▶ Dataset extract:
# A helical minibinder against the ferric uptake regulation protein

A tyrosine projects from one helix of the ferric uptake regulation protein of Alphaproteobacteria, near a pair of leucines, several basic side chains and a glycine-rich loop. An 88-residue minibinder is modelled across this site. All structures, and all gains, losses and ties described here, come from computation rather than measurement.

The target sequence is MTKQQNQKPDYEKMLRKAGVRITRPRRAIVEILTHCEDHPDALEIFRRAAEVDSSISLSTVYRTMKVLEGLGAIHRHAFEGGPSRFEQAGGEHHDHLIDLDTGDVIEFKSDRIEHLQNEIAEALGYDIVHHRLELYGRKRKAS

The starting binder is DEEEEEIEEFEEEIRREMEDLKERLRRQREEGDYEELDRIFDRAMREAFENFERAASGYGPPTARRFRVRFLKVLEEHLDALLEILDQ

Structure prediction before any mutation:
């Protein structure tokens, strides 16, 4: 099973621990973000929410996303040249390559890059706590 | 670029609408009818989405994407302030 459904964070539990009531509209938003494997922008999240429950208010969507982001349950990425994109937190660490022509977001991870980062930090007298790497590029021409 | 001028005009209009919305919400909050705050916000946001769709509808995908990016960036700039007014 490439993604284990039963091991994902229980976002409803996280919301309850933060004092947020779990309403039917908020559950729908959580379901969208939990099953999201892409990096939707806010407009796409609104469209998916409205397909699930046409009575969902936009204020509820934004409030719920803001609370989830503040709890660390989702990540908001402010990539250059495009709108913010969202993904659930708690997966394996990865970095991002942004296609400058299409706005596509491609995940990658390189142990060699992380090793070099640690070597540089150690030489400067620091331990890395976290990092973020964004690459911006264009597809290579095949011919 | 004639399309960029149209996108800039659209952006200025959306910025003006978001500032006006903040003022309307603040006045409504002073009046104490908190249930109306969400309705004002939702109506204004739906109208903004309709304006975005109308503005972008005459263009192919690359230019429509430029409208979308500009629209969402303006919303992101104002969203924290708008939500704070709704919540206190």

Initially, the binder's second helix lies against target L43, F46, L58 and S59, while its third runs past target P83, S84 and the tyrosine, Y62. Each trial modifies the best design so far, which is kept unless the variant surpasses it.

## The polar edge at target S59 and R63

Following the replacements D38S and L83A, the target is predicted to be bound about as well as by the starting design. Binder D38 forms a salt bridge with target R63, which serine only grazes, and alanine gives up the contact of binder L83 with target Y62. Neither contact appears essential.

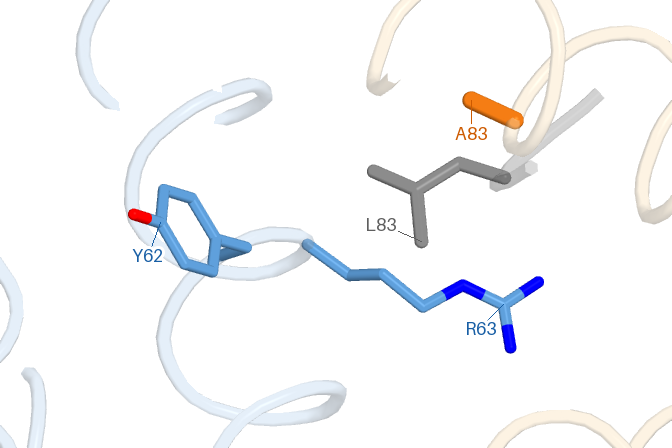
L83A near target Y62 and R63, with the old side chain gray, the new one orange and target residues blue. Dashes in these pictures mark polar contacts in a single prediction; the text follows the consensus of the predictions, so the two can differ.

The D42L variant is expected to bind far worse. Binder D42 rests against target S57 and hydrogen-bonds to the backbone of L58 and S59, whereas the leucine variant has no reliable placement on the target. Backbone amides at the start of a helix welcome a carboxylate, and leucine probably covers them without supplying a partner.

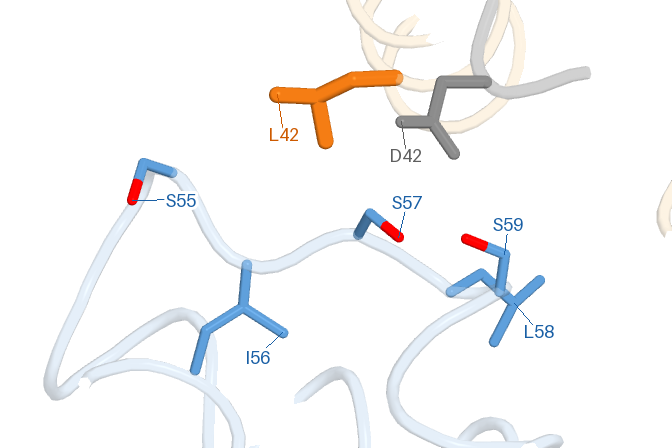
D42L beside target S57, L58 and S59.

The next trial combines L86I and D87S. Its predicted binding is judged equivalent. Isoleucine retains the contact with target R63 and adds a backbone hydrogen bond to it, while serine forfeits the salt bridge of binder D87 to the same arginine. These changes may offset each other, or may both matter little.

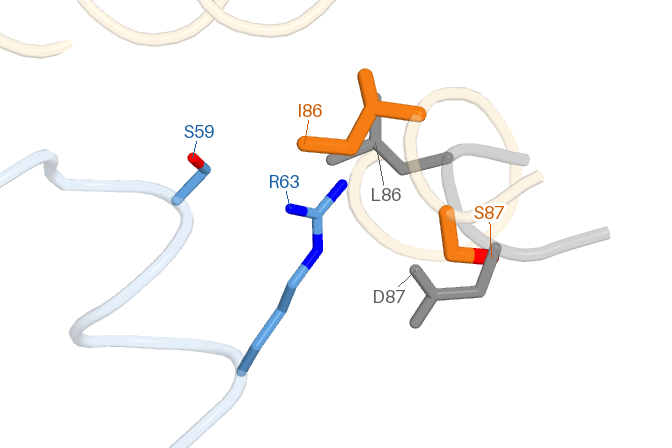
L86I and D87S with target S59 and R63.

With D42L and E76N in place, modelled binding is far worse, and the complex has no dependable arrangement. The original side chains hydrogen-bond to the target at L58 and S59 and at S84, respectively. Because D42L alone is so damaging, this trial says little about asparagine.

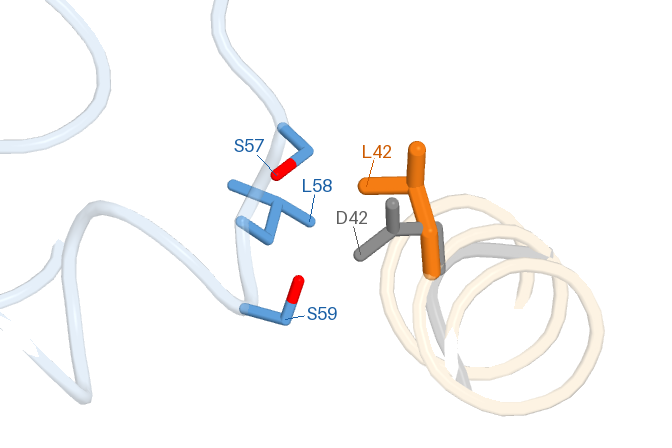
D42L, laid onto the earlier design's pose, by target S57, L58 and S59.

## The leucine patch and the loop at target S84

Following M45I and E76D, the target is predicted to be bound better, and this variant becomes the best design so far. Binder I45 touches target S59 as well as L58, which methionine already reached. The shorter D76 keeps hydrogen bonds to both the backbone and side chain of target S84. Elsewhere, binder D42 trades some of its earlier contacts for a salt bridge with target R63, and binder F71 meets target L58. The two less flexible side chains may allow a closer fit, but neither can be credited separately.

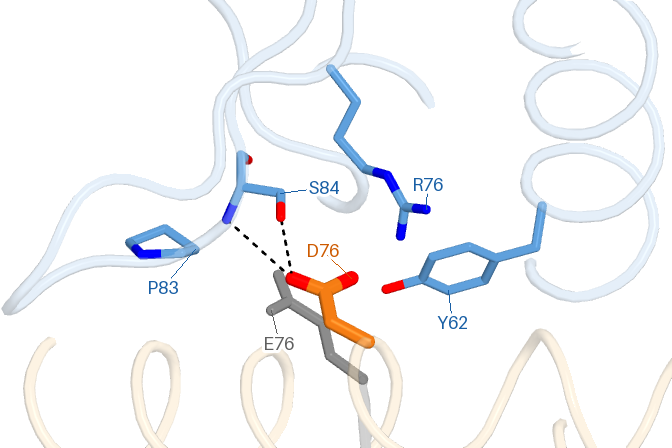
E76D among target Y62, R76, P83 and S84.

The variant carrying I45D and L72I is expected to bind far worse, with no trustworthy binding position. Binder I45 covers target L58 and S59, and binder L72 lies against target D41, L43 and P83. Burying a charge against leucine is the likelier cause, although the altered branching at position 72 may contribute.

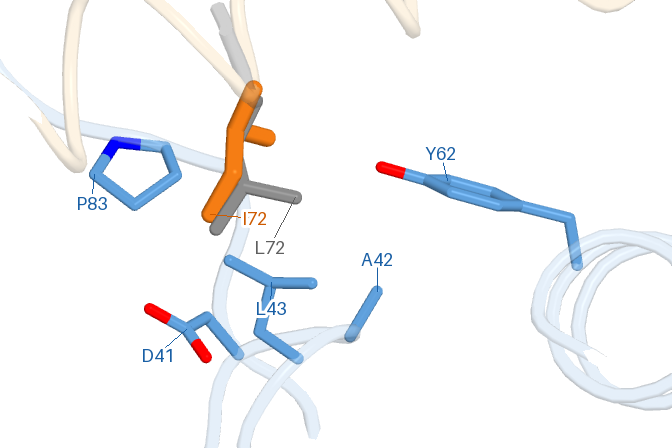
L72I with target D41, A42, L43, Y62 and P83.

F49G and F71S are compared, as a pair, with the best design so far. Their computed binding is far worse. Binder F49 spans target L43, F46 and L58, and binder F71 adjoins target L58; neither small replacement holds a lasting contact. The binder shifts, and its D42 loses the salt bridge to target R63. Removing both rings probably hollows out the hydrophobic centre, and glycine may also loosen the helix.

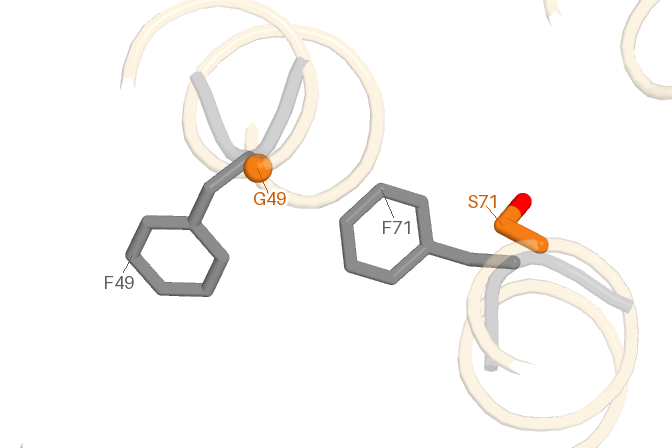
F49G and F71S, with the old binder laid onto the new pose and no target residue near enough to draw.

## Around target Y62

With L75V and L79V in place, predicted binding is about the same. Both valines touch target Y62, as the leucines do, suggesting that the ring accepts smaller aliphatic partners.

==

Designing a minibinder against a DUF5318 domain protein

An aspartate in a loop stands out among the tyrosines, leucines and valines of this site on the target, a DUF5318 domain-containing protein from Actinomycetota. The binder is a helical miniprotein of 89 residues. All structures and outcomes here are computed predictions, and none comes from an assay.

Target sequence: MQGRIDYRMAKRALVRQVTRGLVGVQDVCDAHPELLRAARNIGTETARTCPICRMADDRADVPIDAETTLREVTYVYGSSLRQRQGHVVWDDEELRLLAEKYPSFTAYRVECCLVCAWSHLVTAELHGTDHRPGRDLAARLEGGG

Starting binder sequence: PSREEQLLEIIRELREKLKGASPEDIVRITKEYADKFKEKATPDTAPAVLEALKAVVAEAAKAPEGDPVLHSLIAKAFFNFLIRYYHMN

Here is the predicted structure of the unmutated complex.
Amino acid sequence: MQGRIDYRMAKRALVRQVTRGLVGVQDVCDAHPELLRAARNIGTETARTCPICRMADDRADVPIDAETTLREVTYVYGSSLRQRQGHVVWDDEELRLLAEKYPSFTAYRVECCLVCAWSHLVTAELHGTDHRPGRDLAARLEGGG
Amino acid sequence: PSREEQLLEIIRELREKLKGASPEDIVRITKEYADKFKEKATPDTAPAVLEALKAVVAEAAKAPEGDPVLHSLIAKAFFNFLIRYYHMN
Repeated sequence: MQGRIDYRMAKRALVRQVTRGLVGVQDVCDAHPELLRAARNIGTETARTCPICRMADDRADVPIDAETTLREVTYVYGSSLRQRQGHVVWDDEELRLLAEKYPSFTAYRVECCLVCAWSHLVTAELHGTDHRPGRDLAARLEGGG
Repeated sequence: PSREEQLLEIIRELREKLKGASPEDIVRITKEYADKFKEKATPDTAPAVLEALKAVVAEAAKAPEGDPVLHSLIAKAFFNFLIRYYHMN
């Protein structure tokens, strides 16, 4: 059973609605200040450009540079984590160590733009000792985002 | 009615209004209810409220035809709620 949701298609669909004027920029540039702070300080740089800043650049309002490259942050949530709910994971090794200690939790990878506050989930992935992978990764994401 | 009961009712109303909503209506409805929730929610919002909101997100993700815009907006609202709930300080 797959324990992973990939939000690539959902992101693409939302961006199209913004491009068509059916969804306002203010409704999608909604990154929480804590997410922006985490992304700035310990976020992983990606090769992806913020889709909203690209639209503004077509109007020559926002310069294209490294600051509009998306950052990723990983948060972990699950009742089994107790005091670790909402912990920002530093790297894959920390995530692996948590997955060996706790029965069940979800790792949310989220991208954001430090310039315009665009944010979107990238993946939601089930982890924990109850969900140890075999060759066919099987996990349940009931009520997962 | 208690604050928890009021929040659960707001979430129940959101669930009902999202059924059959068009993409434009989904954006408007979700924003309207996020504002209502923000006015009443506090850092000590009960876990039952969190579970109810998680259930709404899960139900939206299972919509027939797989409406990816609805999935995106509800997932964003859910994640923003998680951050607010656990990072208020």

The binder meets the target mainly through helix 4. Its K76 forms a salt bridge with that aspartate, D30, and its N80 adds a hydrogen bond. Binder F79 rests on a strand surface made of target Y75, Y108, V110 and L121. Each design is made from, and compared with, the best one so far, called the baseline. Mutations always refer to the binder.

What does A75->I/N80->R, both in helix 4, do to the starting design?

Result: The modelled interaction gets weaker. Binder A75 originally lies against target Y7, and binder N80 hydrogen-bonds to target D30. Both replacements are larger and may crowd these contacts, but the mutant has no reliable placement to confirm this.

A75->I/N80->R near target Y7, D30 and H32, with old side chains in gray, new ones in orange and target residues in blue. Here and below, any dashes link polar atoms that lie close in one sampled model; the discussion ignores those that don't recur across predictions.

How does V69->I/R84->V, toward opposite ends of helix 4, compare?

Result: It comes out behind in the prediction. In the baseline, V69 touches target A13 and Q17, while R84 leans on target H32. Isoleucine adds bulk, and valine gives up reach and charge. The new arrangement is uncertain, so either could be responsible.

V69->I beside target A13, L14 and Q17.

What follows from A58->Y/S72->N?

▶ Problem statement:
Go through the listing and copy each line with the string "Repeated".

▶ Written solution:
Repeated sequence: MQGRIDYRMAKRALVRQVTRGLVGVQDVCDAHPELLRAARNIGTETARTCPICRMADDRADVPIDAETTLREVTYVYGSSLRQRQGHVVWDDEELRLLAEKYPSFTAYRVECCLVCAWSHLVTAELHGTDHRPGRDLAARLEGGG
Repeated sequence: PSREEQLLEIIRELREKLKGASPEDIVRITKEYADKFKEKATPDTAPAVLEALKAVVAEAAKAPEGDPVLHSLIAKAFFNFLIRYYHMN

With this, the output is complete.